* _Data in this exercise_:
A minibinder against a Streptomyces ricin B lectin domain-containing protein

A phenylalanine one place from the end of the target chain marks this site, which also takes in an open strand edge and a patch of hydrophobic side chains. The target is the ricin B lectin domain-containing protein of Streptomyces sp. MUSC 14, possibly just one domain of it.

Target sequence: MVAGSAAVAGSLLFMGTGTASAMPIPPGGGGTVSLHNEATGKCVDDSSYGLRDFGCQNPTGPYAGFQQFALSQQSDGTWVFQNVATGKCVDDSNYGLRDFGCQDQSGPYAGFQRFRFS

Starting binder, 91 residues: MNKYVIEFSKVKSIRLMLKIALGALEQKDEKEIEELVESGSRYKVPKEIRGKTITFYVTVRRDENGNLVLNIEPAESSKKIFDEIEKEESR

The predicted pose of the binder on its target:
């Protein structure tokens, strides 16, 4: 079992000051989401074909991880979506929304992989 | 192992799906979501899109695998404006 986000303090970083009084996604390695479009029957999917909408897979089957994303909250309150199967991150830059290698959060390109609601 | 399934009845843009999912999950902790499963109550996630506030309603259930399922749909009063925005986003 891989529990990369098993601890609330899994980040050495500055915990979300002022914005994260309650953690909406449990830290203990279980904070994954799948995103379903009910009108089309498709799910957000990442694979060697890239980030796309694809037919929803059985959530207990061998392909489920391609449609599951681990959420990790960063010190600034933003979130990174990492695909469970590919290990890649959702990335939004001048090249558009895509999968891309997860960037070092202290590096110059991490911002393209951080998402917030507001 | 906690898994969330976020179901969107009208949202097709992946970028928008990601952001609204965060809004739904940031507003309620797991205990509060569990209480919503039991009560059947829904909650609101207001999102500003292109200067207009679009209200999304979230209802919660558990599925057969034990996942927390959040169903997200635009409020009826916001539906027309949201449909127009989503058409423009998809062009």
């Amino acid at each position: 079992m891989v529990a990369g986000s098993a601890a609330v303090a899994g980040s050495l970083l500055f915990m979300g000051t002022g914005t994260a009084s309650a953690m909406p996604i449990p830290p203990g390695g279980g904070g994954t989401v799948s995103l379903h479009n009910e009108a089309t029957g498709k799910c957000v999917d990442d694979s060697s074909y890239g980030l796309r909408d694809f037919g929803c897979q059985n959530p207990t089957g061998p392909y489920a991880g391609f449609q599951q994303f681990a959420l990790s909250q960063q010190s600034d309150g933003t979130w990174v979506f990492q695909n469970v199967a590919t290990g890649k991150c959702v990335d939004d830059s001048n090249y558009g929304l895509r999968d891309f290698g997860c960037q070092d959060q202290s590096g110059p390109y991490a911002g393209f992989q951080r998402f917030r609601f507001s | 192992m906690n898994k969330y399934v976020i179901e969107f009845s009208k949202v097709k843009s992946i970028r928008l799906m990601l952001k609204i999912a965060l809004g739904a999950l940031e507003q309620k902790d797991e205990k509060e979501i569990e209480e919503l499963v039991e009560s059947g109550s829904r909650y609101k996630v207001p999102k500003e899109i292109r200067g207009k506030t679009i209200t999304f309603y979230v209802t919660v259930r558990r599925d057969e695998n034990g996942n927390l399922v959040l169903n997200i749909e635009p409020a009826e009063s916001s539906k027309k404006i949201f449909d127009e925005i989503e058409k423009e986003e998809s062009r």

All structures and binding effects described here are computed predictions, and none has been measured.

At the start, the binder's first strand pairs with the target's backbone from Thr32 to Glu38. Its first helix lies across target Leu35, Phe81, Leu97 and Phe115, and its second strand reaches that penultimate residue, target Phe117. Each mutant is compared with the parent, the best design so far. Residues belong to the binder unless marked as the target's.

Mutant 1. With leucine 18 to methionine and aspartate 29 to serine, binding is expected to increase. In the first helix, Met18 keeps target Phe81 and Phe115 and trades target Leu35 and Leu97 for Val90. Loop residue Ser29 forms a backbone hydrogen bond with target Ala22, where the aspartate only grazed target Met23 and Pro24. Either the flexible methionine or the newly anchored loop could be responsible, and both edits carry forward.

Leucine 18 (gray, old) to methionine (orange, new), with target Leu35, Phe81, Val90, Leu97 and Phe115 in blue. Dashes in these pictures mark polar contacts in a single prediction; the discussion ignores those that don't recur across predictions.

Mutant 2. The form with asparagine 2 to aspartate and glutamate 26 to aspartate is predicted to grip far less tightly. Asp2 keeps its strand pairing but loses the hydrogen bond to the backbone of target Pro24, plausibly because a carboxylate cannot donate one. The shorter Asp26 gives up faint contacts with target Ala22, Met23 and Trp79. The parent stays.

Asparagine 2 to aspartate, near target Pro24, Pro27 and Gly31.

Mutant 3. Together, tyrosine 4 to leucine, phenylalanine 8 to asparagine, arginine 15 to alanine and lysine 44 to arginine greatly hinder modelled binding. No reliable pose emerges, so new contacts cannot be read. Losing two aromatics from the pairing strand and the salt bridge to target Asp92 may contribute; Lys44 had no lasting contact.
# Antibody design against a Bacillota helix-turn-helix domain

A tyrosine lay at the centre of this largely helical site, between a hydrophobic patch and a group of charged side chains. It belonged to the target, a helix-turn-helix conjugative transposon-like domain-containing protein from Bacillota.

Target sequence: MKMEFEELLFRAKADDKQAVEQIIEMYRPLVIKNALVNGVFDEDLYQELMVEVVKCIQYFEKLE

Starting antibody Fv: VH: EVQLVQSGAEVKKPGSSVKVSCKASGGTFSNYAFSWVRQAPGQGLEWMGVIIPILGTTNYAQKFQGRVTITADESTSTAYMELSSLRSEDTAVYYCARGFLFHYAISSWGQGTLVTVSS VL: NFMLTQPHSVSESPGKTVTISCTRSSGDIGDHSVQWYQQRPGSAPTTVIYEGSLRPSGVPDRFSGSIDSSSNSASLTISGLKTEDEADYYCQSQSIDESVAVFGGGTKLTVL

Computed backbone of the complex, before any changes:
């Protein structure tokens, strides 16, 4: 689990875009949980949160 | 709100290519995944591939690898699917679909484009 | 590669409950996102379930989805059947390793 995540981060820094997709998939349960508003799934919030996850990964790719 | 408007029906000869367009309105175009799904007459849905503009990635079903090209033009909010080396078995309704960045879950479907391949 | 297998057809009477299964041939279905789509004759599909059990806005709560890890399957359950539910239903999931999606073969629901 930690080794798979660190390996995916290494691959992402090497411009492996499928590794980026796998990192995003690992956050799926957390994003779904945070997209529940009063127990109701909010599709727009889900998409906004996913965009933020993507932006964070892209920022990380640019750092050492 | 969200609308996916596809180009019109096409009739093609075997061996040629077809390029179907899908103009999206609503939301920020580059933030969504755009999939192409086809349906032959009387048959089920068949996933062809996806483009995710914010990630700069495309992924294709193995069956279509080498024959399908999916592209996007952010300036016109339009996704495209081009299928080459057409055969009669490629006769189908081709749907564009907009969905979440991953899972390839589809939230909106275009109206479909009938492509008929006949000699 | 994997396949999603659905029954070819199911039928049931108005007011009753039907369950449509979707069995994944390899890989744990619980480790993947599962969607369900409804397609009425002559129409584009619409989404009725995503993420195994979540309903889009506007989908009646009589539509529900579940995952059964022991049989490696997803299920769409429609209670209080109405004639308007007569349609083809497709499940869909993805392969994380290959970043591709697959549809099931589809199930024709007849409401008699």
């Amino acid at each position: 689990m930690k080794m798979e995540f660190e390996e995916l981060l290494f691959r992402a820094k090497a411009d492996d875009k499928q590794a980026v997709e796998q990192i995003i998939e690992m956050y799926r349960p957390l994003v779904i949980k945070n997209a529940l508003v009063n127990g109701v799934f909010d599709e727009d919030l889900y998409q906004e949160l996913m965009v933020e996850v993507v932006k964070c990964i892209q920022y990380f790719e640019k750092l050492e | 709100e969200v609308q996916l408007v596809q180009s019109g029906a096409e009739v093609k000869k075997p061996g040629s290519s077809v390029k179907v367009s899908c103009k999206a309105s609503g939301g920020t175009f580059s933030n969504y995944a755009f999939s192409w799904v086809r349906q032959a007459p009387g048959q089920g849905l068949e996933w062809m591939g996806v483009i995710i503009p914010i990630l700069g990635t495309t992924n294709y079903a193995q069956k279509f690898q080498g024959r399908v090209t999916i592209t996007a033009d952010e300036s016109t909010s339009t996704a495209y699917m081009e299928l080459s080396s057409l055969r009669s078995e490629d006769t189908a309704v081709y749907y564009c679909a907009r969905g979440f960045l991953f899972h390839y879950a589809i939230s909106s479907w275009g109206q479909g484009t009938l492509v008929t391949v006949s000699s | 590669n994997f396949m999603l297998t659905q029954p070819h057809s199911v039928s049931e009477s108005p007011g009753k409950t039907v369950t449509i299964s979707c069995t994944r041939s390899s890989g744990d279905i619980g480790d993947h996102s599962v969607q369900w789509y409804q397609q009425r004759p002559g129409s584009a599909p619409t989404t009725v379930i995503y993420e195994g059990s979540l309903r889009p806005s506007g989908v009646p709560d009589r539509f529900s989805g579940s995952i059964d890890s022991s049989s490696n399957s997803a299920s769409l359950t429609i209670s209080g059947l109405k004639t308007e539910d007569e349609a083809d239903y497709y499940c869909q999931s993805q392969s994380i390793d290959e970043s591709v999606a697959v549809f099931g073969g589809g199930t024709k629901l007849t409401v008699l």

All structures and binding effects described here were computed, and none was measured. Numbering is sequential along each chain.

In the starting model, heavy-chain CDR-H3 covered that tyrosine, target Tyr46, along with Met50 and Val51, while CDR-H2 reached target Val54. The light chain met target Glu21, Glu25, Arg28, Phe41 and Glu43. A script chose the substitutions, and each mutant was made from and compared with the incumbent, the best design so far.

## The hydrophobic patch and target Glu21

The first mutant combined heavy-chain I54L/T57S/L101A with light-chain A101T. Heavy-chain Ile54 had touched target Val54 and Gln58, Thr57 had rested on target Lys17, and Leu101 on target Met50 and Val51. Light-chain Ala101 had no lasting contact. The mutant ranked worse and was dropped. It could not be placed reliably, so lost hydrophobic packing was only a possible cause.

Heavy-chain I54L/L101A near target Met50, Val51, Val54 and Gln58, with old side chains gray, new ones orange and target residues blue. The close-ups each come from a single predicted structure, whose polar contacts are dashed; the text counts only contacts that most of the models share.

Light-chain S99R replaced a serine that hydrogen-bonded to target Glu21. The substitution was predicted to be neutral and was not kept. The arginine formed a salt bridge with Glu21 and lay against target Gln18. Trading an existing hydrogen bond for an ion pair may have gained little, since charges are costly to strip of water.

* _Task goal_: Extract, please, the lines from the start of the entries above through the one with "The predicted pose", both included, reproducing each exactly and adding nothing.

* _Solution to this task_:
A minibinder against a Streptomyces ricin B lectin domain-containing protein

A phenylalanine one place from the end of the target chain marks this site, which also takes in an open strand edge and a patch of hydrophobic side chains. The target is the ricin B lectin domain-containing protein of Streptomyces sp. MUSC 14, possibly just one domain of it.

Target sequence: MVAGSAAVAGSLLFMGTGTASAMPIPPGGGGTVSLHNEATGKCVDDSSYGLRDFGCQNPTGPYAGFQQFALSQQSDGTWVFQNVATGKCVDDSNYGLRDFGCQDQSGPYAGFQRFRFS

Starting binder, 91 residues: MNKYVIEFSKVKSIRLMLKIALGALEQKDEKEIEELVESGSRYKVPKEIRGKTITFYVTVRRDENGNLVLNIEPAESSKKIFDEIEKEESR

The predicted pose of the binder on its target:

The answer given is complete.